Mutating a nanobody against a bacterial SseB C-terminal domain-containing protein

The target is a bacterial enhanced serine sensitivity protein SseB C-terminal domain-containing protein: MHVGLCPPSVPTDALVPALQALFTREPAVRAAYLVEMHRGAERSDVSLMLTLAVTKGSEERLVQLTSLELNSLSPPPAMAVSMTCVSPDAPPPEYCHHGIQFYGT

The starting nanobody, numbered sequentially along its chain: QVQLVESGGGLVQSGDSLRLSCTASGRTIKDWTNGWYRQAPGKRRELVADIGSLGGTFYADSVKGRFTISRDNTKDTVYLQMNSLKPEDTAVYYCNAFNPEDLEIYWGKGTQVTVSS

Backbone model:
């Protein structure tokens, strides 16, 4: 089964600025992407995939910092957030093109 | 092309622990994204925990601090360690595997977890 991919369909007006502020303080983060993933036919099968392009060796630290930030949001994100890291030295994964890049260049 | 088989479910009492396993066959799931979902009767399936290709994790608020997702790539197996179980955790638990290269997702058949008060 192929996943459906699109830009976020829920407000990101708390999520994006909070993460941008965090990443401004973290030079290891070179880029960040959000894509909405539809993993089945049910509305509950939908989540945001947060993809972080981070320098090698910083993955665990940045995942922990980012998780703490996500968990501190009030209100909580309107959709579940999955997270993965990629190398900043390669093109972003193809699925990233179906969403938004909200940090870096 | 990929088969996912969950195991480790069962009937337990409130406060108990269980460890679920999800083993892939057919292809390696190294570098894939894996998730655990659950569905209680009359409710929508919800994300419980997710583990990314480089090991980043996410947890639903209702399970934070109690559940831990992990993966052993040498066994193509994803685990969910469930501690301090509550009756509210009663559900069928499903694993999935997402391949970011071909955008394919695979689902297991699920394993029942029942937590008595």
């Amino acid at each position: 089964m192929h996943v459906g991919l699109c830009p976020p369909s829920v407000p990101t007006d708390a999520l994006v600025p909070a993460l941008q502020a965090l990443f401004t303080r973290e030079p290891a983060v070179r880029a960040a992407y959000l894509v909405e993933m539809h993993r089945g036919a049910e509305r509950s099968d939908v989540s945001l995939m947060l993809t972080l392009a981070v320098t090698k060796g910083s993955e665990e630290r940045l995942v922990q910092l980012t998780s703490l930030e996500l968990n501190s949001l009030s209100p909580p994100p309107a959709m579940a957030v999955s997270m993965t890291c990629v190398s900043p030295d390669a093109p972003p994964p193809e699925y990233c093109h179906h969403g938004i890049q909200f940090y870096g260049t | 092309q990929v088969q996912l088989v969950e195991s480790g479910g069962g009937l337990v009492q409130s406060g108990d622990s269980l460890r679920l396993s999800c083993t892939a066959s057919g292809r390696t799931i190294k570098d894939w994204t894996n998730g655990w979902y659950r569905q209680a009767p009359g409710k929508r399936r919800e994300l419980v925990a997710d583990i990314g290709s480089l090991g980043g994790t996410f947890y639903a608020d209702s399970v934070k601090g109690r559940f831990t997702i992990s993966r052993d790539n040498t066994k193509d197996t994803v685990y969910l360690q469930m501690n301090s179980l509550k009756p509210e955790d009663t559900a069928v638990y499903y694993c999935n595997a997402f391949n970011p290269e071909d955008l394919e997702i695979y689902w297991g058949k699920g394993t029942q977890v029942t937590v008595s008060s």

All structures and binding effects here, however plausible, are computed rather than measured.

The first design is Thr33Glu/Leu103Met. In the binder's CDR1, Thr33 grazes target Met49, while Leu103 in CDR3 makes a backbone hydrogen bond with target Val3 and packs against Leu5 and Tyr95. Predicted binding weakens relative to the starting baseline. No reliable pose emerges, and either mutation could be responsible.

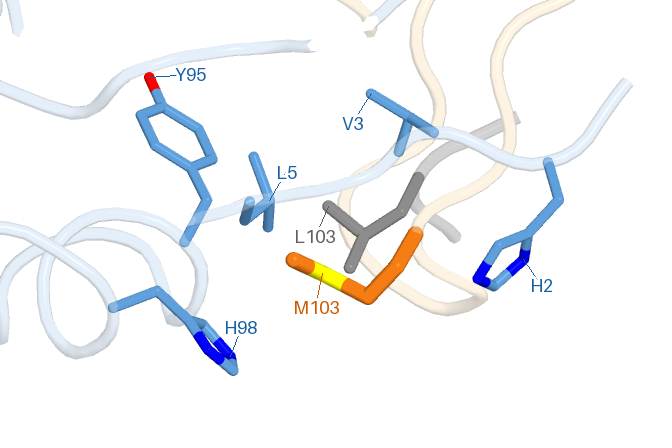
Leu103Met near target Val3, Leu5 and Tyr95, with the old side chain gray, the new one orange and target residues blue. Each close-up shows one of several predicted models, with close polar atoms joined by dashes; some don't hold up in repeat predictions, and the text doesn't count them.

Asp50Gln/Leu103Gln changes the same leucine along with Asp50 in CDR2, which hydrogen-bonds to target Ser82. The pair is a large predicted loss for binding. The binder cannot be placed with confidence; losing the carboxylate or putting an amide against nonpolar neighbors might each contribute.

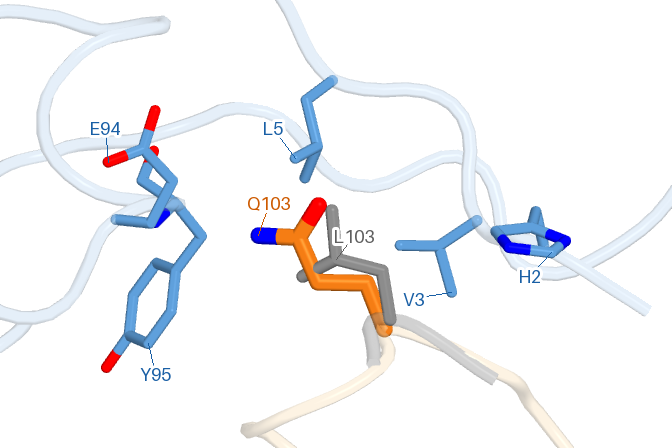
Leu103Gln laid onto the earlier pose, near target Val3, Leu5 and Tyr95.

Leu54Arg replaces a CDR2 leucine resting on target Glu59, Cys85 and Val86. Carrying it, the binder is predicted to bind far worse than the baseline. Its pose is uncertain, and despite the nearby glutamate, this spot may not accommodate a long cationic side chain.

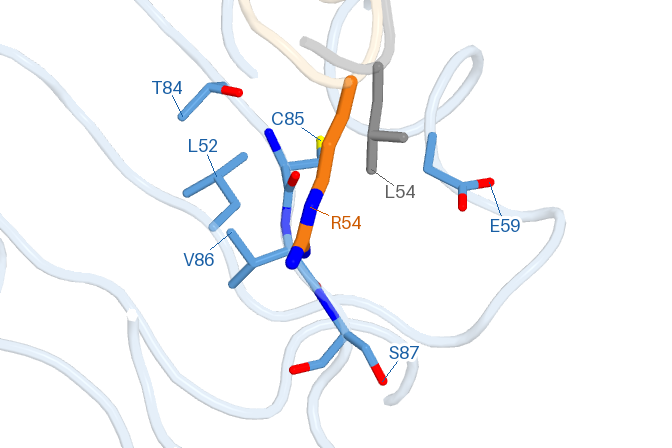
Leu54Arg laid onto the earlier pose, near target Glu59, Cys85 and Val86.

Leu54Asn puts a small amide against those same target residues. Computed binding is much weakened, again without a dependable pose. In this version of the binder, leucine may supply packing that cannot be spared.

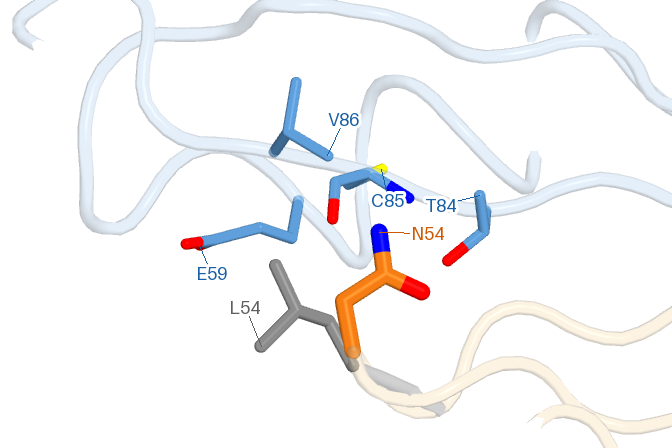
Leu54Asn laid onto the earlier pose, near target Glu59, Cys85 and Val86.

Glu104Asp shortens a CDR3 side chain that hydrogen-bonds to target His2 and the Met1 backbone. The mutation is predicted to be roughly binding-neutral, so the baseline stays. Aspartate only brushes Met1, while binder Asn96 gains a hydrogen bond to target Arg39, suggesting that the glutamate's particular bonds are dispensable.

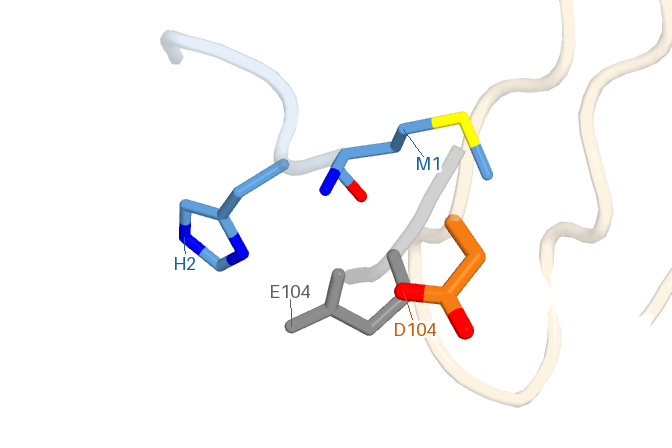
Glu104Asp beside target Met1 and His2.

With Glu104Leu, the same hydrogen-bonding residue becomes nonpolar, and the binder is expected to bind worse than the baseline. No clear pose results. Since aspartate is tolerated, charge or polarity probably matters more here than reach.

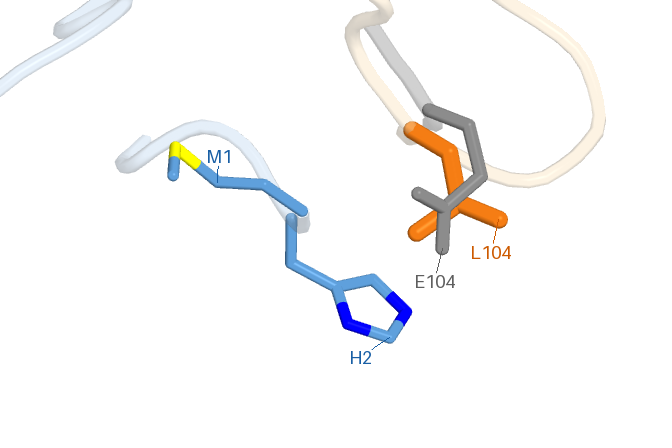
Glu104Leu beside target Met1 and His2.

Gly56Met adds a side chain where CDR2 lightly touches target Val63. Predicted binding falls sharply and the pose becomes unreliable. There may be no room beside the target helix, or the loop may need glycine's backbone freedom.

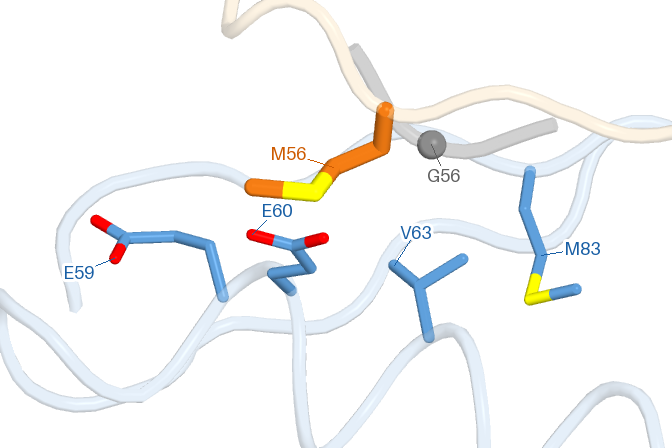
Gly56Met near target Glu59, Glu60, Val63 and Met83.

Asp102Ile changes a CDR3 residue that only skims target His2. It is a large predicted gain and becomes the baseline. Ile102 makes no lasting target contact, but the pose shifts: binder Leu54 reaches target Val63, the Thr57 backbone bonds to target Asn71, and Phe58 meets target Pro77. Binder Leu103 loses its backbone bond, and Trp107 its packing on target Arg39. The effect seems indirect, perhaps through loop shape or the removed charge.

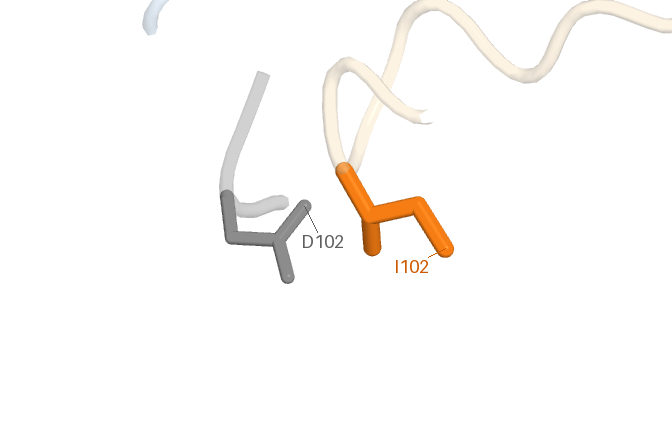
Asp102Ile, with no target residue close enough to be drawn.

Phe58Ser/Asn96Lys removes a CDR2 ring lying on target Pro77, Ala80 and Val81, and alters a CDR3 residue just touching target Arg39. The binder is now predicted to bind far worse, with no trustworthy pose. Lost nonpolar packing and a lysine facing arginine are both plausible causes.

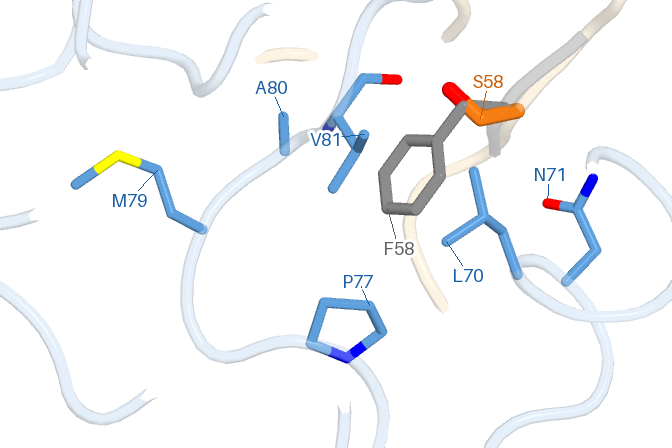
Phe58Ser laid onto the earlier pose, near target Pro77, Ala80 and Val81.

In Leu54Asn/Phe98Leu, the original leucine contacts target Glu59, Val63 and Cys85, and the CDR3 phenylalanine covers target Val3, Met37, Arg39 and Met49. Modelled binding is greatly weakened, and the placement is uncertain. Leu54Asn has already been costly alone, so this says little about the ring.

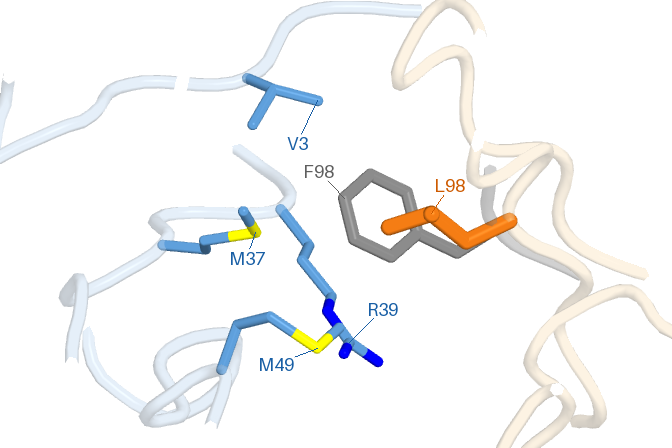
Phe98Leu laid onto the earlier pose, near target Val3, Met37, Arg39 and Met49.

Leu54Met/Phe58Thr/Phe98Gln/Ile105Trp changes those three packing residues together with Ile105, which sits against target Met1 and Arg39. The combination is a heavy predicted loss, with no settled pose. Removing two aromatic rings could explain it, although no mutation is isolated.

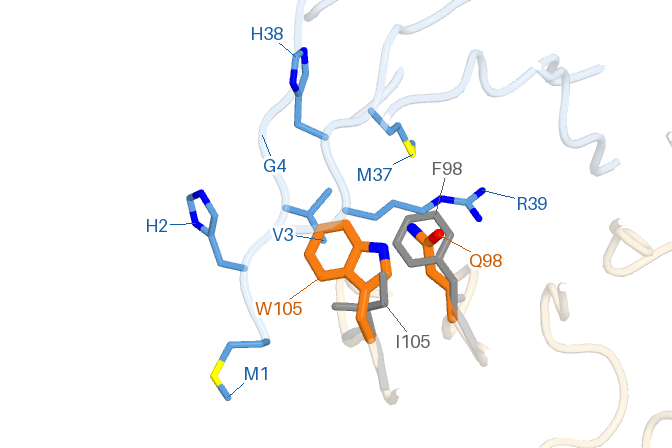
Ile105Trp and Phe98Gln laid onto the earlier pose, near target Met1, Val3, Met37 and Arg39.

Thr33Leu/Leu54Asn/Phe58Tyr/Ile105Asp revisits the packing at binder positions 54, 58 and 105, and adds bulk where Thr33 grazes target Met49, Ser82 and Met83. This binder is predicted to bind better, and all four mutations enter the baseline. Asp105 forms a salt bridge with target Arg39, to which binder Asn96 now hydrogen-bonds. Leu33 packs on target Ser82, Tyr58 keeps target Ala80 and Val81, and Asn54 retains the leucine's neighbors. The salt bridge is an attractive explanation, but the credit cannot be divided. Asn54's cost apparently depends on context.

-------------------------

**Task directions**
Please transcribe the listing above verbatim and exclude every picture.

**Output for this exercise**
Mutating a nanobody against a bacterial SseB C-terminal domain-containing protein

The target is a bacterial enhanced serine sensitivity protein SseB C-terminal domain-containing protein: MHVGLCPPSVPTDALVPALQALFTREPAVRAAYLVEMHRGAERSDVSLMLTLAVTKGSEERLVQLTSLELNSLSPPPAMAVSMTCVSPDAPPPEYCHHGIQFYGT

The starting nanobody, numbered sequentially along its chain: QVQLVESGGGLVQSGDSLRLSCTASGRTIKDWTNGWYRQAPGKRRELVADIGSLGGTFYADSVKGRFTISRDNTKDTVYLQMNSLKPEDTAVYYCNAFNPEDLEIYWGKGTQVTVSS

Backbone model:
């Protein structure tokens, strides 16, 4: 089964600025992407995939910092957030093109 | 092309622990994204925990601090360690595997977890 991919369909007006502020303080983060993933036919099968392009060796630290930030949001994100890291030295994964890049260049 | 088989479910009492396993066959799931979902009767399936290709994790608020997702790539197996179980955790638990290269997702058949008060 192929996943459906699109830009976020829920407000990101708390999520994006909070993460941008965090990443401004973290030079290891070179880029960040959000894509909405539809993993089945049910509305509950939908989540945001947060993809972080981070320098090698910083993955665990940045995942922990980012998780703490996500968990501190009030209100909580309107959709579940999955997270993965990629190398900043390669093109972003193809699925990233179906969403938004909200940090870096 | 990929088969996912969950195991480790069962009937337990409130406060108990269980460890679920999800083993892939057919292809390696190294570098894939894996998730655990659950569905209680009359409710929508919800994300419980997710583990990314480089090991980043996410947890639903209702399970934070109690559940831990992990993966052993040498066994193509994803685990969910469930501690301090509550009756509210009663559900069928499903694993999935997402391949970011071909955008394919695979689902297991699920394993029942029942937590008595």
């Amino acid at each position: 089964m192929h996943v459906g991919l699109c830009p976020p369909s829920v407000p990101t007006d708390a999520l994006v600025p909070a993460l941008q502020a965090l990443f401004t303080r973290e030079p290891a983060v070179r880029a960040a992407y959000l894509v909405e993933m539809h993993r089945g036919a049910e509305r509950s099968d939908v989540s945001l995939m947060l993809t972080l392009a981070v320098t090698k060796g910083s993955e665990e630290r940045l995942v922990q910092l980012t998780s703490l930030e996500l968990n501190s949001l009030s209100p909580p994100p309107a959709m579940a957030v999955s997270m993965t890291c990629v190398s900043p030295d390669a093109p972003p994964p193809e699925y990233c093109h179906h969403g938004i890049q909200f940090y870096g260049t | 092309q990929v088969q996912l088989v969950e195991s480790g479910g069962g009937l337990v009492q409130s406060g108990d622990s269980l460890r679920l396993s999800c083993t892939a066959s057919g292809r390696t799931i190294k570098d894939w994204t894996n998730g655990w979902y659950r569905q209680a009767p009359g409710k929508r399936r919800e994300l419980v925990a997710d583990i990314g290709s480089l090991g980043g994790t996410f947890y639903a608020d209702s399970v934070k601090g109690r559940f831990t997702i992990s993966r052993d790539n040498t066994k193509d197996t994803v685990y969910l360690q469930m501690n301090s179980l509550k009756p509210e955790d009663t559900a069928v638990y499903y694993c999935n595997a997402f391949n970011p290269e071909d955008l394919e997702i695979y689902w297991g058949k699920g394993t029942q977890v029942t937590v008595s008060s």

All structures and binding effects here, however plausible, are computed rather than measured.

The first design is Thr33Glu/Leu103Met. In the binder's CDR1, Thr33 grazes target Met49, while Leu103 in CDR3 makes a backbone hydrogen bond with target Val3 and packs against Leu5 and Tyr95. Predicted binding weakens relative to the starting baseline. No reliable pose emerges, and either mutation could be responsible.

Leu103Met near target Val3, Leu5 and Tyr95, with the old side chain gray, the new one orange and target residues blue. Each close-up shows one of several predicted models, with close polar atoms joined by dashes; some don't hold up in repeat predictions, and the text doesn't count them.

Asp50Gln/Leu103Gln changes the same leucine along with Asp50 in CDR2, which hydrogen-bonds to target Ser82. The pair is a large predicted loss for binding. The binder cannot be placed with confidence; losing the carboxylate or putting an amide against nonpolar neighbors might each contribute.

Leu103Gln laid onto the earlier pose, near target Val3, Leu5 and Tyr95.

Leu54Arg replaces a CDR2 leucine resting on target Glu59, Cys85 and Val86. Carrying it, the binder is predicted to bind far worse than the baseline. Its pose is uncertain, and despite the nearby glutamate, this spot may not accommodate a long cationic side chain.

Leu54Arg laid onto the earlier pose, near target Glu59, Cys85 and Val86.

Leu54Asn puts a small amide against those same target residues. Computed binding is much weakened, again without a dependable pose. In this version of the binder, leucine may supply packing that cannot be spared.

Leu54Asn laid onto the earlier pose, near target Glu59, Cys85 and Val86.

Glu104Asp shortens a CDR3 side chain that hydrogen-bonds to target His2 and the Met1 backbone. The mutation is predicted to be roughly binding-neutral, so the baseline stays. Aspartate only brushes Met1, while binder Asn96 gains a hydrogen bond to target Arg39, suggesting that the glutamate's particular bonds are dispensable.

Glu104Asp beside target Met1 and His2.

With Glu104Leu, the same hydrogen-bonding residue becomes nonpolar, and the binder is expected to bind worse than the baseline. No clear pose results. Since aspartate is tolerated, charge or polarity probably matters more here than reach.

Glu104Leu beside target Met1 and His2.

Gly56Met adds a side chain where CDR2 lightly touches target Val63. Predicted binding falls sharply and the pose becomes unreliable. There may be no room beside the target helix, or the loop may need glycine's backbone freedom.

Gly56Met near target Glu59, Glu60, Val63 and Met83.

Asp102Ile changes a CDR3 residue that only skims target His2. It is a large predicted gain and becomes the baseline. Ile102 makes no lasting target contact, but the pose shifts: binder Leu54 reaches target Val63, the Thr57 backbone bonds to target Asn71, and Phe58 meets target Pro77. Binder Leu103 loses its backbone bond, and Trp107 its packing on target Arg39. The effect seems indirect, perhaps through loop shape or the removed charge.

Asp102Ile, with no target residue close enough to be drawn.

Phe58Ser/Asn96Lys removes a CDR2 ring lying on target Pro77, Ala80 and Val81, and alters a CDR3 residue just touching target Arg39. The binder is now predicted to bind far worse, with no trustworthy pose. Lost nonpolar packing and a lysine facing arginine are both plausible causes.

Phe58Ser laid onto the earlier pose, near target Pro77, Ala80 and Val81.

In Leu54Asn/Phe98Leu, the original leucine contacts target Glu59, Val63 and Cys85, and the CDR3 phenylalanine covers target Val3, Met37, Arg39 and Met49. Modelled binding is greatly weakened, and the placement is uncertain. Leu54Asn has already been costly alone, so this says little about the ring.

Phe98Leu laid onto the earlier pose, near target Val3, Met37, Arg39 and Met49.

Leu54Met/Phe58Thr/Phe98Gln/Ile105Trp changes those three packing residues together with Ile105, which sits against target Met1 and Arg39. The combination is a heavy predicted loss, with no settled pose. Removing two aromatic rings could explain it, although no mutation is isolated.

Ile105Trp and Phe98Gln laid onto the earlier pose, near target Met1, Val3, Met37 and Arg39.

Thr33Leu/Leu54Asn/Phe58Tyr/Ile105Asp revisits the packing at binder positions 54, 58 and 105, and adds bulk where Thr33 grazes target Met49, Ser82 and Met83. This binder is predicted to bind better, and all four mutations enter the baseline. Asp105 forms a salt bridge with target Arg39, to which binder Asn96 now hydrogen-bonds. Leu33 packs on target Ser82, Tyr58 keeps target Ala80 and Val81, and Asn54 retains the leucine's neighbors. The salt bridge is an attractive explanation, but the credit cannot be divided. Asn54's cost apparently depends on context.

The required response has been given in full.